Monday, March 16, 2020

The Dawning of the Age of Precarious






I put my phone down and then, without thinking, pick it back up.  On the commercials in between Olivia and Benson, I involuntarily reach for my phone and check the headlines to see if there are changes in the last six minutes, obsessed with the lack of order in this seemingly lawless state we find ourselves sinking into - the abyss of CoVid 19.  I read the new death toll out loud, even when no one except the pups are listening.  Abrupt text messages from family and friends ding as I become immersed with the details, the changes, the numbers and the lies circulating under these spacious skies.  I'm worried about the brotherhood from sea to shining sea because the big white house on the purple mountain is not - at all - majestic.  

At least two close family members are on the front lines, heroes, working in hospitals where droplets can run rampant.  I want to scoop up all of my loved ones and secure them in our home with locked doors with Colt cocked.  If you know me well, you know that I err on the side of ferocious when challenged.  The most challenging part of Right Now, for me, is ignorance.  But then again, the ignorance isn't any different from any other day here in the amber waves of grain and greed.

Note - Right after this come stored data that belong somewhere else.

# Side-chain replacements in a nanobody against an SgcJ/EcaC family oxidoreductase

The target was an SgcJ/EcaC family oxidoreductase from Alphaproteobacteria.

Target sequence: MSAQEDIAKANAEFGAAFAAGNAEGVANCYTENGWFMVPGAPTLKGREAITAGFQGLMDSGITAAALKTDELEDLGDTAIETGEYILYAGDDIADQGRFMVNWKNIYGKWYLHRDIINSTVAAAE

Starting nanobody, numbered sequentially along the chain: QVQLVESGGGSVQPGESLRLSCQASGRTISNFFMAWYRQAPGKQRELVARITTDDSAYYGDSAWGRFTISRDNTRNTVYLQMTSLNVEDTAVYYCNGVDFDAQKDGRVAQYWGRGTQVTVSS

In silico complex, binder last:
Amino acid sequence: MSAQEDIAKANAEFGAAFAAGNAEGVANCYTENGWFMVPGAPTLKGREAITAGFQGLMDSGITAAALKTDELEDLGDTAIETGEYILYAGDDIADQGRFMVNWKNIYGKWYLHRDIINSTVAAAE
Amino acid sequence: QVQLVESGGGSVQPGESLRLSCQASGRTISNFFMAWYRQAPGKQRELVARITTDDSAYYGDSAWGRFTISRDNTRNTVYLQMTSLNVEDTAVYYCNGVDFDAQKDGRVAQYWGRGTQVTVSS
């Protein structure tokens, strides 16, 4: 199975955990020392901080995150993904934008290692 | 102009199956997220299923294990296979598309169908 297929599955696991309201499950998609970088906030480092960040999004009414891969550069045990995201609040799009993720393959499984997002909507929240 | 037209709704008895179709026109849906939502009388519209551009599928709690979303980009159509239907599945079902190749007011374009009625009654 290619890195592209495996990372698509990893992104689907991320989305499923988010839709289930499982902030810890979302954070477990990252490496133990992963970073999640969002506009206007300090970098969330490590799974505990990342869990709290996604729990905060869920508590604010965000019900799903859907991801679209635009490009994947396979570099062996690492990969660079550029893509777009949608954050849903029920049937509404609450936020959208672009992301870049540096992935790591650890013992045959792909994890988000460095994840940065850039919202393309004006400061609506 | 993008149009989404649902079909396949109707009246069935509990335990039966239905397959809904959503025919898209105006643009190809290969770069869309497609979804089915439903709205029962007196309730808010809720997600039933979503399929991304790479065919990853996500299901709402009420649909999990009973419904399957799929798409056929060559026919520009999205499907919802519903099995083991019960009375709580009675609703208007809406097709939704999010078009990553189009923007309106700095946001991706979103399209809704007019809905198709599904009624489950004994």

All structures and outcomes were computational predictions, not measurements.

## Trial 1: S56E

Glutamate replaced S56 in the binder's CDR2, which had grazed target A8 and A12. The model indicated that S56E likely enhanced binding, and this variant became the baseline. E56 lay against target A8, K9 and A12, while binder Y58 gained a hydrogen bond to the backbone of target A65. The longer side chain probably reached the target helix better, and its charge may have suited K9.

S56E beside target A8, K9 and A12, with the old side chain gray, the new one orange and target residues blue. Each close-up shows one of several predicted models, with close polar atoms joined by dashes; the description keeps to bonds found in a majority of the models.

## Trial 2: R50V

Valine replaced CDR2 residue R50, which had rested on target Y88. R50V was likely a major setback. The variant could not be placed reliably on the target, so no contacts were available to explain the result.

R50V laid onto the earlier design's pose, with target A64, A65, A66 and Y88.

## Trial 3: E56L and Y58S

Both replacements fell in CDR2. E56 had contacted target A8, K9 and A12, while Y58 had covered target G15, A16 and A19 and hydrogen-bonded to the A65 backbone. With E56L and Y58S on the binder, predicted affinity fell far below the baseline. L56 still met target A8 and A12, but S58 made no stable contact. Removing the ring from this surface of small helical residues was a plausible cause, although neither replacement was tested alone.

I have to admit that I am a bit of a hoarder.  No, not toilet paper or paper towels or Purell.  I hoard well made cotton socks and good quality linens and I probably do have more hair ties than a person should have in a lifetime.  If I end up in bed with CoVid19, I want to be on my own sheets, with my own socks and all of my hair ties in my hair to make a statement.  And my statement will be:

            Darlin', give me a head with hair, long beautiful hair.......
                           
                                            https://www.youtube.com/watch?v=w_zaSKZks1A

Okay, seriously, I was thinking that we, as a nation under God, need more information about this particular strand of Corona virus.  I have a little savings and I can donate some money for research if the guy on the purple mountain and all of his cronies would go to Wuhan on a fact finding mission.  I think they should hit every wet market in China so that they get all of the particulars needed to fight this war.  They can get fabulous deals on flights right now; hell, The Donald can take his entire family on Delta for just pennies. I'll kick in some change for them all to have a big, bat bbq - I think we could raise some really great, I mean tremendous, really really important money for that event...it could be so good, really, just fabulous and wonderful and so great, just the best, really.

No, I'm not high.  I'm just trying to amuse myself in this age of  - you guessed it  ....

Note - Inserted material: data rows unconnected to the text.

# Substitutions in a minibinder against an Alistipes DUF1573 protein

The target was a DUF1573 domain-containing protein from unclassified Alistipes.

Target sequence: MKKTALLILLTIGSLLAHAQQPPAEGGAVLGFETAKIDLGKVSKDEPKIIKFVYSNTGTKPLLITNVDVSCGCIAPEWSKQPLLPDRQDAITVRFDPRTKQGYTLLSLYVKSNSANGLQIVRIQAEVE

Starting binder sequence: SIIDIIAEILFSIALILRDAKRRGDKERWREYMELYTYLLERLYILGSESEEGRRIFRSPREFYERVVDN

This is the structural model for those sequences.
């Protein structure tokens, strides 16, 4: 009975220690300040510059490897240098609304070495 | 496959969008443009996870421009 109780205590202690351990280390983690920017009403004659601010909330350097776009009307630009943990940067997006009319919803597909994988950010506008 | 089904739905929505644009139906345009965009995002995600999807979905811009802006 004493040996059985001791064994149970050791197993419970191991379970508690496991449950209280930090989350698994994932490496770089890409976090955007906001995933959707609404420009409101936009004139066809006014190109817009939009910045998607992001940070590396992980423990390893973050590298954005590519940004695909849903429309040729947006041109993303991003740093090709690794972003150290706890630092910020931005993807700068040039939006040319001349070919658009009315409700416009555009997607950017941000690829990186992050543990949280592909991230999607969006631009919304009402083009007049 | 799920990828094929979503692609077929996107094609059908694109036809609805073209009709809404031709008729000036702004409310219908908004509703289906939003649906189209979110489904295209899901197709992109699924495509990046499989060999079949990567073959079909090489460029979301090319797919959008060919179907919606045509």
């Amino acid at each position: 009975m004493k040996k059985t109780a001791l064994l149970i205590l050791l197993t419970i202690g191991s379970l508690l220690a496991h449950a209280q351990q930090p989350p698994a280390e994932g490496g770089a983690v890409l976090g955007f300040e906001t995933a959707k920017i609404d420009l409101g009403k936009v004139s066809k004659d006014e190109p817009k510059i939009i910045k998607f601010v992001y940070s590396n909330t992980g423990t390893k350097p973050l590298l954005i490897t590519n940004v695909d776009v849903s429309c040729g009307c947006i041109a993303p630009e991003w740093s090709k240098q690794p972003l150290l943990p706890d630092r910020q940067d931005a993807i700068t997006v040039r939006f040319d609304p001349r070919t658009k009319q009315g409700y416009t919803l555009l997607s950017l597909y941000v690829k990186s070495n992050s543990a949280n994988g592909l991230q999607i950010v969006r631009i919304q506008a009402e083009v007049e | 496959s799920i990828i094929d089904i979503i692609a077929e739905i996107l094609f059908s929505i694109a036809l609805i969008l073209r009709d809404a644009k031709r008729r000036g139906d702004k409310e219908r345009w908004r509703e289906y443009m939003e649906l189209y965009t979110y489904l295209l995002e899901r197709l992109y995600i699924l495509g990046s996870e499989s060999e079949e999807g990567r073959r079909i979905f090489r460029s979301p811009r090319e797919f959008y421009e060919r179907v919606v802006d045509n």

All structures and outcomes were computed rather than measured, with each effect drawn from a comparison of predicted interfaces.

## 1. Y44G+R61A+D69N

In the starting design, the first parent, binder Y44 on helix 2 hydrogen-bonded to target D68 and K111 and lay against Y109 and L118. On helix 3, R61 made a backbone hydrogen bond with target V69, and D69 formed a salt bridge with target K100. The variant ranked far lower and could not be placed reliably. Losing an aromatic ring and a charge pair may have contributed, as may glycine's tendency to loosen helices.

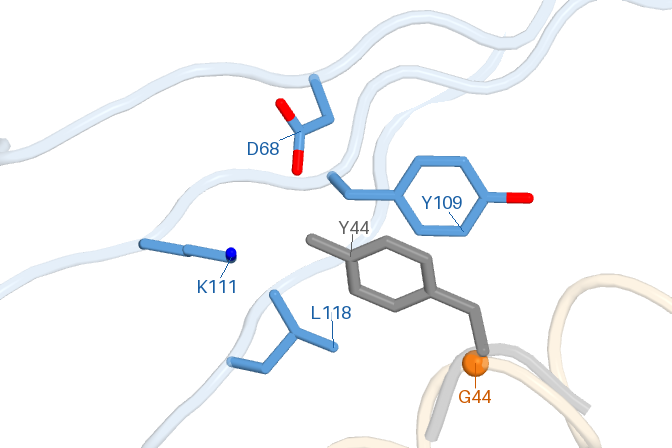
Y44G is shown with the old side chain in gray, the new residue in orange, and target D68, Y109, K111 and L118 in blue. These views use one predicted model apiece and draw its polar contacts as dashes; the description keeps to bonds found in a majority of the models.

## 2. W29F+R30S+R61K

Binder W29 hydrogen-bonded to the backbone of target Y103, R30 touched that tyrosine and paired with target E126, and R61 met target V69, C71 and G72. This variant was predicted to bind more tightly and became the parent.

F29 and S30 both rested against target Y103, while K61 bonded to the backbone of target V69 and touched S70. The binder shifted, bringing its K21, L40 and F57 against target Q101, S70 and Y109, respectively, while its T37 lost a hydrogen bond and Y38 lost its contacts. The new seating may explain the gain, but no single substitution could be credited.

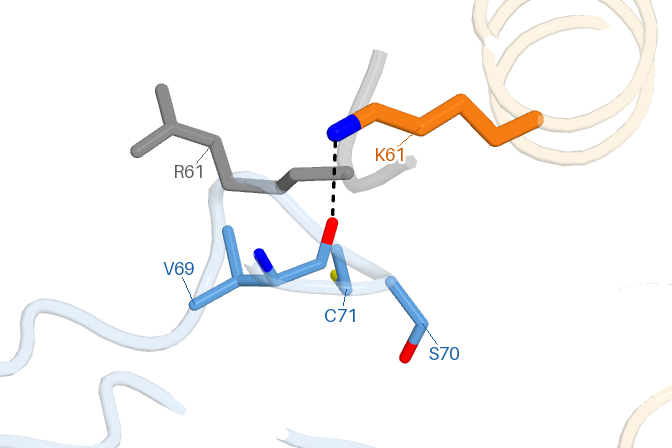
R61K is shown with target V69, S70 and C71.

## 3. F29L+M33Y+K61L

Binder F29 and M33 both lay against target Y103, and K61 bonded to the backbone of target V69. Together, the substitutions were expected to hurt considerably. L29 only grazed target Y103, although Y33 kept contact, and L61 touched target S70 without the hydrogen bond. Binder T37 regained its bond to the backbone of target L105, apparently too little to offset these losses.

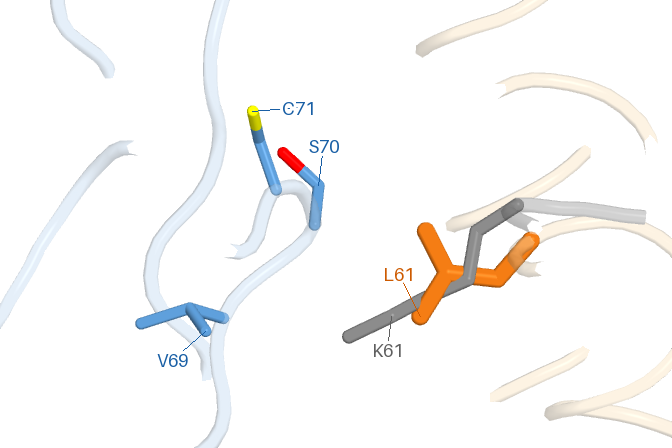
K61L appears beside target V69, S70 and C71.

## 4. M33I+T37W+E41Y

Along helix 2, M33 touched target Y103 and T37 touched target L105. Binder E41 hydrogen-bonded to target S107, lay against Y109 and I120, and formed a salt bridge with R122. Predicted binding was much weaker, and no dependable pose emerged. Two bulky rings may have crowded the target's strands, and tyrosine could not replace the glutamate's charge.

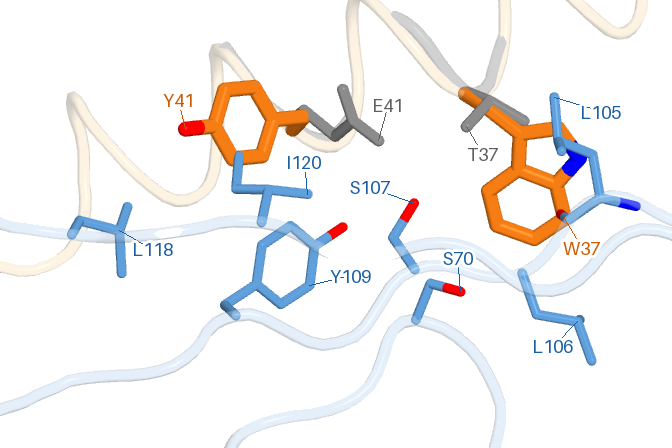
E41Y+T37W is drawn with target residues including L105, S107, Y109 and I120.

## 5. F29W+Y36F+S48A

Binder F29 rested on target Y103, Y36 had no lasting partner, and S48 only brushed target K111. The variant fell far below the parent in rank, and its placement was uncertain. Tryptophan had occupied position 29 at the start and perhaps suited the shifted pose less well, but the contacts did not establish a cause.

                                                         https://www.youtube.com/watch?v=ajgeaOt_HTQ


And now, what you've really been waiting for...the update on Jolynn.

         Today is Day Plus 38.  Jan's donated cells have been homesteading in Jolynn's bones for 38 days now and it's been a smooth transition.  The OHSU staff continues to be blown away by her amazing progress and admitted today that she is, indeed, in the high percentile of excellent recovery from the bone marrow transplant.  The medication dosages change periodically and that can be confusing as hell but we are managing.  The appointments sometimes change and that's a tad frustrating but overall, OMG, we have NOTHING to complain about!  She doesn't have a fever, she doesn't have mouth sores or rashes or anything that was predicted to manifest with GVHD.  Occasional nausea and exhaustion but, hey, that's not bad! Her nurse manager wants her to get out of bed - to walk - to get some exercise.  She spends entirely too much time in bed all day.  The weather is sunny - walks need to be part of every day.  That's her prescription.  WALK.  We picked up more meds today - some of which have to be specially mixed with water in a timely manner by the pharmacist - all efforts to help Jolynn be more comfortable with taking pills....whatever it takes to help Jolynn swallow the pills and, eventually, swallow the reality that, yes, she did have cancer but she beat it.  This is the dawning...

Let the sunshine, let the sunshine in, the sunshine in
Let the sunshine, let the sunshine in, the sunshine in
Let the sunshine, let the sunshine in
                            
                P.S.  A special shout out of extreme gratefulness to Trish for cleaning our home while we 
                         went to the cancer center today - what a sweet, wonderful act of kindness!